--- Records to process Enclosed Below ---

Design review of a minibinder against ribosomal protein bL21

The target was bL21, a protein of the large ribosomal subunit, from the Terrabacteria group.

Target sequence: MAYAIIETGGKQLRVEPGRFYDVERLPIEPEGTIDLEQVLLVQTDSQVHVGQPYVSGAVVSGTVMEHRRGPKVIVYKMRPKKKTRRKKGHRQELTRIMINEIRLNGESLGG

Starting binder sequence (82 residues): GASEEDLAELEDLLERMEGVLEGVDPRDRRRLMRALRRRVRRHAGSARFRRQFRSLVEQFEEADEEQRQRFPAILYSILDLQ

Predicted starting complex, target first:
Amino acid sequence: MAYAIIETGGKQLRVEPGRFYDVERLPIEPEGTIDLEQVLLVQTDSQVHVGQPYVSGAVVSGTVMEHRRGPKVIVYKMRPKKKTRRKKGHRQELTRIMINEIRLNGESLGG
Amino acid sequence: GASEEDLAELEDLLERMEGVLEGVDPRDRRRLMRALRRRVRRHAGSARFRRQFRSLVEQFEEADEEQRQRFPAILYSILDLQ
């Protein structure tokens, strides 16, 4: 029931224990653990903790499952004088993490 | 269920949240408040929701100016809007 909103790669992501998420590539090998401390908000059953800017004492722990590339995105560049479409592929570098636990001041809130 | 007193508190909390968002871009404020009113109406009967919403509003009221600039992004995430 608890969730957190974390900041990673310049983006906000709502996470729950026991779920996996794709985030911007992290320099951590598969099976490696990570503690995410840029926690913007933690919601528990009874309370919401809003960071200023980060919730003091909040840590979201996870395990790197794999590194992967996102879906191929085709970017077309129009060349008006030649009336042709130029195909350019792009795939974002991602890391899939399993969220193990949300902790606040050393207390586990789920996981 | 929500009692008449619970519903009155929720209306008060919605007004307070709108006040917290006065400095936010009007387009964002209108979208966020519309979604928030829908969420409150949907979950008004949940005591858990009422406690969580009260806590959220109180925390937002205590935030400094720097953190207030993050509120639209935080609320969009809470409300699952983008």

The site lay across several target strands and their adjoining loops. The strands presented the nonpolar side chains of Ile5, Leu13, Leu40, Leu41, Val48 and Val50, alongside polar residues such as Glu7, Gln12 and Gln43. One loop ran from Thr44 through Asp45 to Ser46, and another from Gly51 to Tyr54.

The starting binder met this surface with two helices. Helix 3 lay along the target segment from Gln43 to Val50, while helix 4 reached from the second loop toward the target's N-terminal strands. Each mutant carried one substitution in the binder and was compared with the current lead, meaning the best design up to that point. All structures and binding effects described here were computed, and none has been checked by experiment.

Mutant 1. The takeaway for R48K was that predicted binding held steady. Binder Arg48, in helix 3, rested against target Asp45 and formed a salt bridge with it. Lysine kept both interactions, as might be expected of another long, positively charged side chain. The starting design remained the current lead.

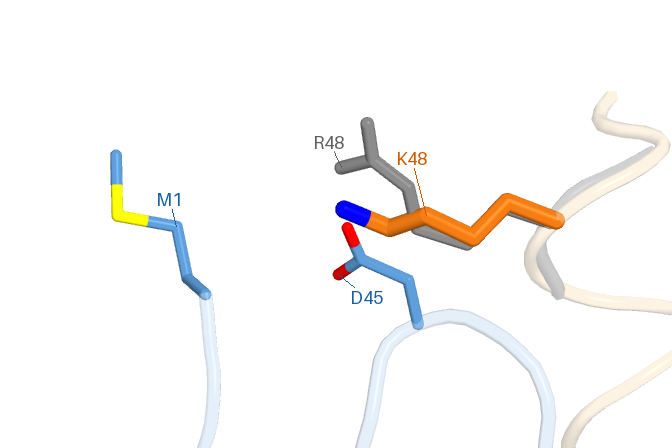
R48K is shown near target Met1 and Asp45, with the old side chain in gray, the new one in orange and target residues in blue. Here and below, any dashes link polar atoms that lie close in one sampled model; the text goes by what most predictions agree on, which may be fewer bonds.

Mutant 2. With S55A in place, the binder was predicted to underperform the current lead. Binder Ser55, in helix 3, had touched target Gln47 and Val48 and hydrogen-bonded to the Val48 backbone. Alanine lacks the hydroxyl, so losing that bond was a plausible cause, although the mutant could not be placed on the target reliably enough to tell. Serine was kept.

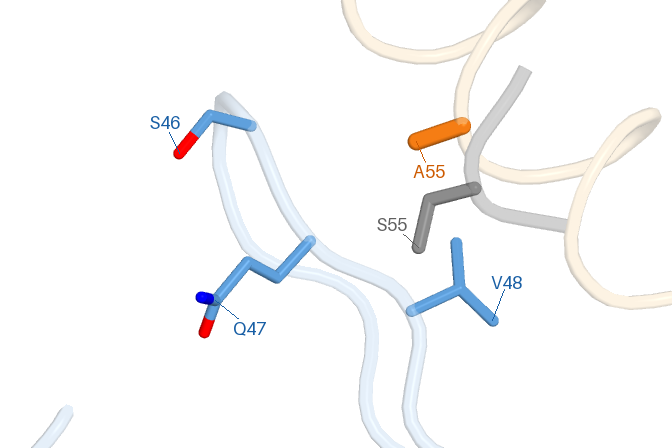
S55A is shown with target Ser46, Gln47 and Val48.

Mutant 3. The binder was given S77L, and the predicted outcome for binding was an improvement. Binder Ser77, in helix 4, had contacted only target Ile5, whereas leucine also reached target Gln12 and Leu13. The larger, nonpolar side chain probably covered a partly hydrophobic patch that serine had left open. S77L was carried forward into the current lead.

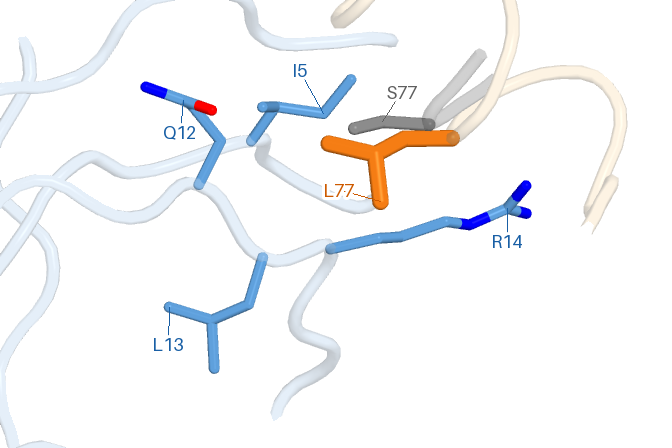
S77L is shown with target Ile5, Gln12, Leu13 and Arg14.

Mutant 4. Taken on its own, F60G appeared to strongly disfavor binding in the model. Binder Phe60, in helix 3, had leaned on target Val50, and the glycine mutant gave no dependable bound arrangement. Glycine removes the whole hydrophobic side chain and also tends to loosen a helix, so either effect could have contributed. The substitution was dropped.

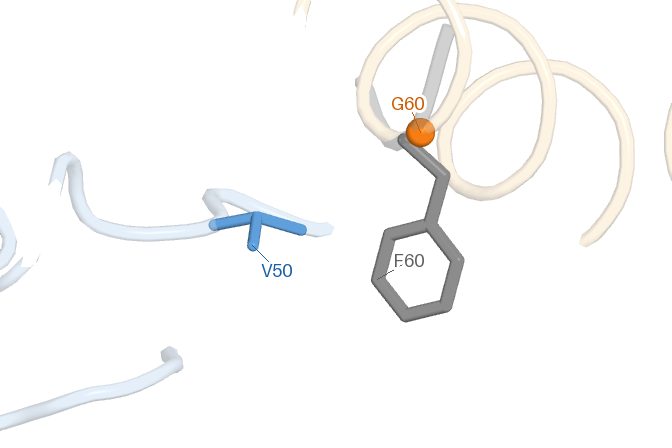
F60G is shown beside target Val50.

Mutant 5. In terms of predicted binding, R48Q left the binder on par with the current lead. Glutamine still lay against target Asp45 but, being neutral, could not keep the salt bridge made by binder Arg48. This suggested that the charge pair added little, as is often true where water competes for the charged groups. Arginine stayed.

--- End of Enclosed Records to process ---

» **Work to be completed**: Please transcribe each entry exactly, but skip any picture it holds.

» **Result of this task**:
Design review of a minibinder against ribosomal protein bL21

The target was bL21, a protein of the large ribosomal subunit, from the Terrabacteria group.

Target sequence: MAYAIIETGGKQLRVEPGRFYDVERLPIEPEGTIDLEQVLLVQTDSQVHVGQPYVSGAVVSGTVMEHRRGPKVIVYKMRPKKKTRRKKGHRQELTRIMINEIRLNGESLGG

Starting binder sequence (82 residues): GASEEDLAELEDLLERMEGVLEGVDPRDRRRLMRALRRRVRRHAGSARFRRQFRSLVEQFEEADEEQRQRFPAILYSILDLQ

Predicted starting complex, target first:
Amino acid sequence: MAYAIIETGGKQLRVEPGRFYDVERLPIEPEGTIDLEQVLLVQTDSQVHVGQPYVSGAVVSGTVMEHRRGPKVIVYKMRPKKKTRRKKGHRQELTRIMINEIRLNGESLGG
Amino acid sequence: GASEEDLAELEDLLERMEGVLEGVDPRDRRRLMRALRRRVRRHAGSARFRRQFRSLVEQFEEADEEQRQRFPAILYSILDLQ
């Protein structure tokens, strides 16, 4: 029931224990653990903790499952004088993490 | 269920949240408040929701100016809007 909103790669992501998420590539090998401390908000059953800017004492722990590339995105560049479409592929570098636990001041809130 | 007193508190909390968002871009404020009113109406009967919403509003009221600039992004995430 608890969730957190974390900041990673310049983006906000709502996470729950026991779920996996794709985030911007992290320099951590598969099976490696990570503690995410840029926690913007933690919601528990009874309370919401809003960071200023980060919730003091909040840590979201996870395990790197794999590194992967996102879906191929085709970017077309129009060349008006030649009336042709130029195909350019792009795939974002991602890391899939399993969220193990949300902790606040050393207390586990789920996981 | 929500009692008449619970519903009155929720209306008060919605007004307070709108006040917290006065400095936010009007387009964002209108979208966020519309979604928030829908969420409150949907979950008004949940005591858990009422406690969580009260806590959220109180925390937002205590935030400094720097953190207030993050509120639209935080609320969009809470409300699952983008």

The site lay across several target strands and their adjoining loops. The strands presented the nonpolar side chains of Ile5, Leu13, Leu40, Leu41, Val48 and Val50, alongside polar residues such as Glu7, Gln12 and Gln43. One loop ran from Thr44 through Asp45 to Ser46, and another from Gly51 to Tyr54.

The starting binder met this surface with two helices. Helix 3 lay along the target segment from Gln43 to Val50, while helix 4 reached from the second loop toward the target's N-terminal strands. Each mutant carried one substitution in the binder and was compared with the current lead, meaning the best design up to that point. All structures and binding effects described here were computed, and none has been checked by experiment.

Mutant 1. The takeaway for R48K was that predicted binding held steady. Binder Arg48, in helix 3, rested against target Asp45 and formed a salt bridge with it. Lysine kept both interactions, as might be expected of another long, positively charged side chain. The starting design remained the current lead.

R48K is shown near target Met1 and Asp45, with the old side chain in gray, the new one in orange and target residues in blue. Here and below, any dashes link polar atoms that lie close in one sampled model; the text goes by what most predictions agree on, which may be fewer bonds.

Mutant 2. With S55A in place, the binder was predicted to underperform the current lead. Binder Ser55, in helix 3, had touched target Gln47 and Val48 and hydrogen-bonded to the Val48 backbone. Alanine lacks the hydroxyl, so losing that bond was a plausible cause, although the mutant could not be placed on the target reliably enough to tell. Serine was kept.

S55A is shown with target Ser46, Gln47 and Val48.

Mutant 3. The binder was given S77L, and the predicted outcome for binding was an improvement. Binder Ser77, in helix 4, had contacted only target Ile5, whereas leucine also reached target Gln12 and Leu13. The larger, nonpolar side chain probably covered a partly hydrophobic patch that serine had left open. S77L was carried forward into the current lead.

S77L is shown with target Ile5, Gln12, Leu13 and Arg14.

Mutant 4. Taken on its own, F60G appeared to strongly disfavor binding in the model. Binder Phe60, in helix 3, had leaned on target Val50, and the glycine mutant gave no dependable bound arrangement. Glycine removes the whole hydrophobic side chain and also tends to loosen a helix, so either effect could have contributed. The substitution was dropped.

F60G is shown beside target Val50.

Mutant 5. In terms of predicted binding, R48Q left the binder on par with the current lead. Glutamine still lay against target Asp45 but, being neutral, could not keep the salt bridge made by binder Arg48. This suggested that the charge pair added little, as is often true where water competes for the charged groups. Arginine stayed.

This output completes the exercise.